Print each line below verbatim, skipping every picture.

═══ DATA FOR REVIEW

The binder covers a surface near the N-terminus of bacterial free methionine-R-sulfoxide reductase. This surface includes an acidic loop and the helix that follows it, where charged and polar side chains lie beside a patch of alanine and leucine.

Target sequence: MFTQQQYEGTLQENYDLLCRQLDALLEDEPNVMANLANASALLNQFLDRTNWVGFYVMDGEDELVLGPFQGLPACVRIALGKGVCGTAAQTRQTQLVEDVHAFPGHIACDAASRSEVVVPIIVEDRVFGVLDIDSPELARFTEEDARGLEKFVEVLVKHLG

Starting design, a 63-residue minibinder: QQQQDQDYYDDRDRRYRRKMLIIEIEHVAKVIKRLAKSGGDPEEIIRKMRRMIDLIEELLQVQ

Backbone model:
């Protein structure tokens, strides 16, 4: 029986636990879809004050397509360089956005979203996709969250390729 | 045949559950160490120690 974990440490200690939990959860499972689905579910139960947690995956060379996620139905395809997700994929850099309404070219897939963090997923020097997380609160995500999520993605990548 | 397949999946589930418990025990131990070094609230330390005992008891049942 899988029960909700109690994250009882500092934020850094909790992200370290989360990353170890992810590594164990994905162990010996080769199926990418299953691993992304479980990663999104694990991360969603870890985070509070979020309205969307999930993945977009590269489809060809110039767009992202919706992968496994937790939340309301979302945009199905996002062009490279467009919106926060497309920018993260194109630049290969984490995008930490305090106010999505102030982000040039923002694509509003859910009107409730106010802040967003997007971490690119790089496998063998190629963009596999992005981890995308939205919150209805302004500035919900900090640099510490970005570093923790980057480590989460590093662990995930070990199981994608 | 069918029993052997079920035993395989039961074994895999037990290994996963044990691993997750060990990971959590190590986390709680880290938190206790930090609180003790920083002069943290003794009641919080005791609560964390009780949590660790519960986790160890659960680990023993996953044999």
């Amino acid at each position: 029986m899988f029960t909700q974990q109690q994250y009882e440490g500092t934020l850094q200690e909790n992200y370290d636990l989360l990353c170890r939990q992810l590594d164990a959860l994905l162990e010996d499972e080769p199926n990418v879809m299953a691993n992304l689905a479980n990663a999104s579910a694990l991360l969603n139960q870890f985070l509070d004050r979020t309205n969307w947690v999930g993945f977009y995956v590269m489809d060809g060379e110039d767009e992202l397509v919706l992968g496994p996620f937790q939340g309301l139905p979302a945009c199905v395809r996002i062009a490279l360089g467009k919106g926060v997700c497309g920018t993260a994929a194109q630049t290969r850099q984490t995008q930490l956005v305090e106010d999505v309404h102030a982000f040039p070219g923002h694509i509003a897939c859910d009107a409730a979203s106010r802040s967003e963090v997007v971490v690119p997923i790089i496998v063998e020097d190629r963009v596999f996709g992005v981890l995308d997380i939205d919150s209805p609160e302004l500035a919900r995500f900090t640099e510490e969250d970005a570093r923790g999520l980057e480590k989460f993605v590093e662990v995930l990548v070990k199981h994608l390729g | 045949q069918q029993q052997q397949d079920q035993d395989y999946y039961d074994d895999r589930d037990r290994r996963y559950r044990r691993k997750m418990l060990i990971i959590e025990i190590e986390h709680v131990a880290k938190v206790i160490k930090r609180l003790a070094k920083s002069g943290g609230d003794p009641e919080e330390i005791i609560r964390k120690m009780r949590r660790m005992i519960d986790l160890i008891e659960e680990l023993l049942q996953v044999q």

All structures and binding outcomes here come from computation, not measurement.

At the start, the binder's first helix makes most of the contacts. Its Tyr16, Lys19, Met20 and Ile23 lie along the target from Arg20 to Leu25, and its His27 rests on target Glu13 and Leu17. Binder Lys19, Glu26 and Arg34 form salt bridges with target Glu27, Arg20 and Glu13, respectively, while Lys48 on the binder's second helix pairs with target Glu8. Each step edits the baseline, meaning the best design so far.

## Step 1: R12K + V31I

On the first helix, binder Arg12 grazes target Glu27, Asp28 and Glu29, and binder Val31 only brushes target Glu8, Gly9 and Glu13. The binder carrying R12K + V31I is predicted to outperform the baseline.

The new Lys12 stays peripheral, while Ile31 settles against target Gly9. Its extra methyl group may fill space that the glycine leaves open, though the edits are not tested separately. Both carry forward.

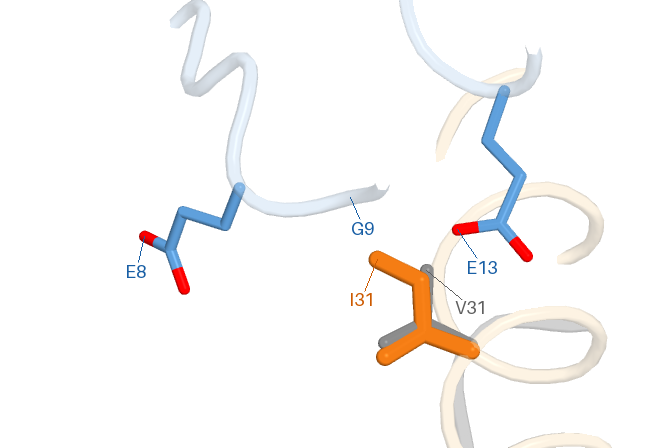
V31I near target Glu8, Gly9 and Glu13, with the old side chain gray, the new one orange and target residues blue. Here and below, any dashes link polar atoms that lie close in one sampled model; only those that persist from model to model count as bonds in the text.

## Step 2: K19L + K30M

══════

# [RESPONSE TO THE TASK]
The binder covers a surface near the N-terminus of bacterial free methionine-R-sulfoxide reductase. This surface includes an acidic loop and the helix that follows it, where charged and polar side chains lie beside a patch of alanine and leucine.

Target sequence: MFTQQQYEGTLQENYDLLCRQLDALLEDEPNVMANLANASALLNQFLDRTNWVGFYVMDGEDELVLGPFQGLPACVRIALGKGVCGTAAQTRQTQLVEDVHAFPGHIACDAASRSEVVVPIIVEDRVFGVLDIDSPELARFTEEDARGLEKFVEVLVKHLG

Starting design, a 63-residue minibinder: QQQQDQDYYDDRDRRYRRKMLIIEIEHVAKVIKRLAKSGGDPEEIIRKMRRMIDLIEELLQVQ

Backbone model:
């Protein structure tokens, strides 16, 4: 029986636990879809004050397509360089956005979203996709969250390729 | 045949559950160490120690 974990440490200690939990959860499972689905579910139960947690995956060379996620139905395809997700994929850099309404070219897939963090997923020097997380609160995500999520993605990548 | 397949999946589930418990025990131990070094609230330390005992008891049942 899988029960909700109690994250009882500092934020850094909790992200370290989360990353170890992810590594164990994905162990010996080769199926990418299953691993992304479980990663999104694990991360969603870890985070509070979020309205969307999930993945977009590269489809060809110039767009992202919706992968496994937790939340309301979302945009199905996002062009490279467009919106926060497309920018993260194109630049290969984490995008930490305090106010999505102030982000040039923002694509509003859910009107409730106010802040967003997007971490690119790089496998063998190629963009596999992005981890995308939205919150209805302004500035919900900090640099510490970005570093923790980057480590989460590093662990995930070990199981994608 | 069918029993052997079920035993395989039961074994895999037990290994996963044990691993997750060990990971959590190590986390709680880290938190206790930090609180003790920083002069943290003794009641919080005791609560964390009780949590660790519960986790160890659960680990023993996953044999």
């Amino acid at each position: 029986m899988f029960t909700q974990q109690q994250y009882e440490g500092t934020l850094q200690e909790n992200y370290d636990l989360l990353c170890r939990q992810l590594d164990a959860l994905l162990e010996d499972e080769p199926n990418v879809m299953a691993n992304l689905a479980n990663a999104s579910a694990l991360l969603n139960q870890f985070l509070d004050r979020t309205n969307w947690v999930g993945f977009y995956v590269m489809d060809g060379e110039d767009e992202l397509v919706l992968g496994p996620f937790q939340g309301l139905p979302a945009c199905v395809r996002i062009a490279l360089g467009k919106g926060v997700c497309g920018t993260a994929a194109q630049t290969r850099q984490t995008q930490l956005v305090e106010d999505v309404h102030a982000f040039p070219g923002h694509i509003a897939c859910d009107a409730a979203s106010r802040s967003e963090v997007v971490v690119p997923i790089i496998v063998e020097d190629r963009v596999f996709g992005v981890l995308d997380i939205d919150s209805p609160e302004l500035a919900r995500f900090t640099e510490e969250d970005a570093r923790g999520l980057e480590k989460f993605v590093e662990v995930l990548v070990k199981h994608l390729g | 045949q069918q029993q052997q397949d079920q035993d395989y999946y039961d074994d895999r589930d037990r290994r996963y559950r044990r691993k997750m418990l060990i990971i959590e025990i190590e986390h709680v131990a880290k938190v206790i160490k930090r609180l003790a070094k920083s002069g943290g609230d003794p009641e919080e330390i005791i609560r964390k120690m009780r949590r660790m005992i519960d986790l160890i008891e659960e680990l023993l049942q996953v044999q």

All structures and binding outcomes here come from computation, not measurement.

At the start, the binder's first helix makes most of the contacts. Its Tyr16, Lys19, Met20 and Ile23 lie along the target from Arg20 to Leu25, and its His27 rests on target Glu13 and Leu17. Binder Lys19, Glu26 and Arg34 form salt bridges with target Glu27, Arg20 and Glu13, respectively, while Lys48 on the binder's second helix pairs with target Glu8. Each step edits the baseline, meaning the best design so far.

## Step 1: R12K + V31I

On the first helix, binder Arg12 grazes target Glu27, Asp28 and Glu29, and binder Val31 only brushes target Glu8, Gly9 and Glu13. The binder carrying R12K + V31I is predicted to outperform the baseline.

The new Lys12 stays peripheral, while Ile31 settles against target Gly9. Its extra methyl group may fill space that the glycine leaves open, though the edits are not tested separately. Both carry forward.

V31I near target Glu8, Gly9 and Glu13, with the old side chain gray, the new one orange and target residues blue. Here and below, any dashes link polar atoms that lie close in one sampled model; only those that persist from model to model count as bonds in the text.

## Step 2: K19L + K30M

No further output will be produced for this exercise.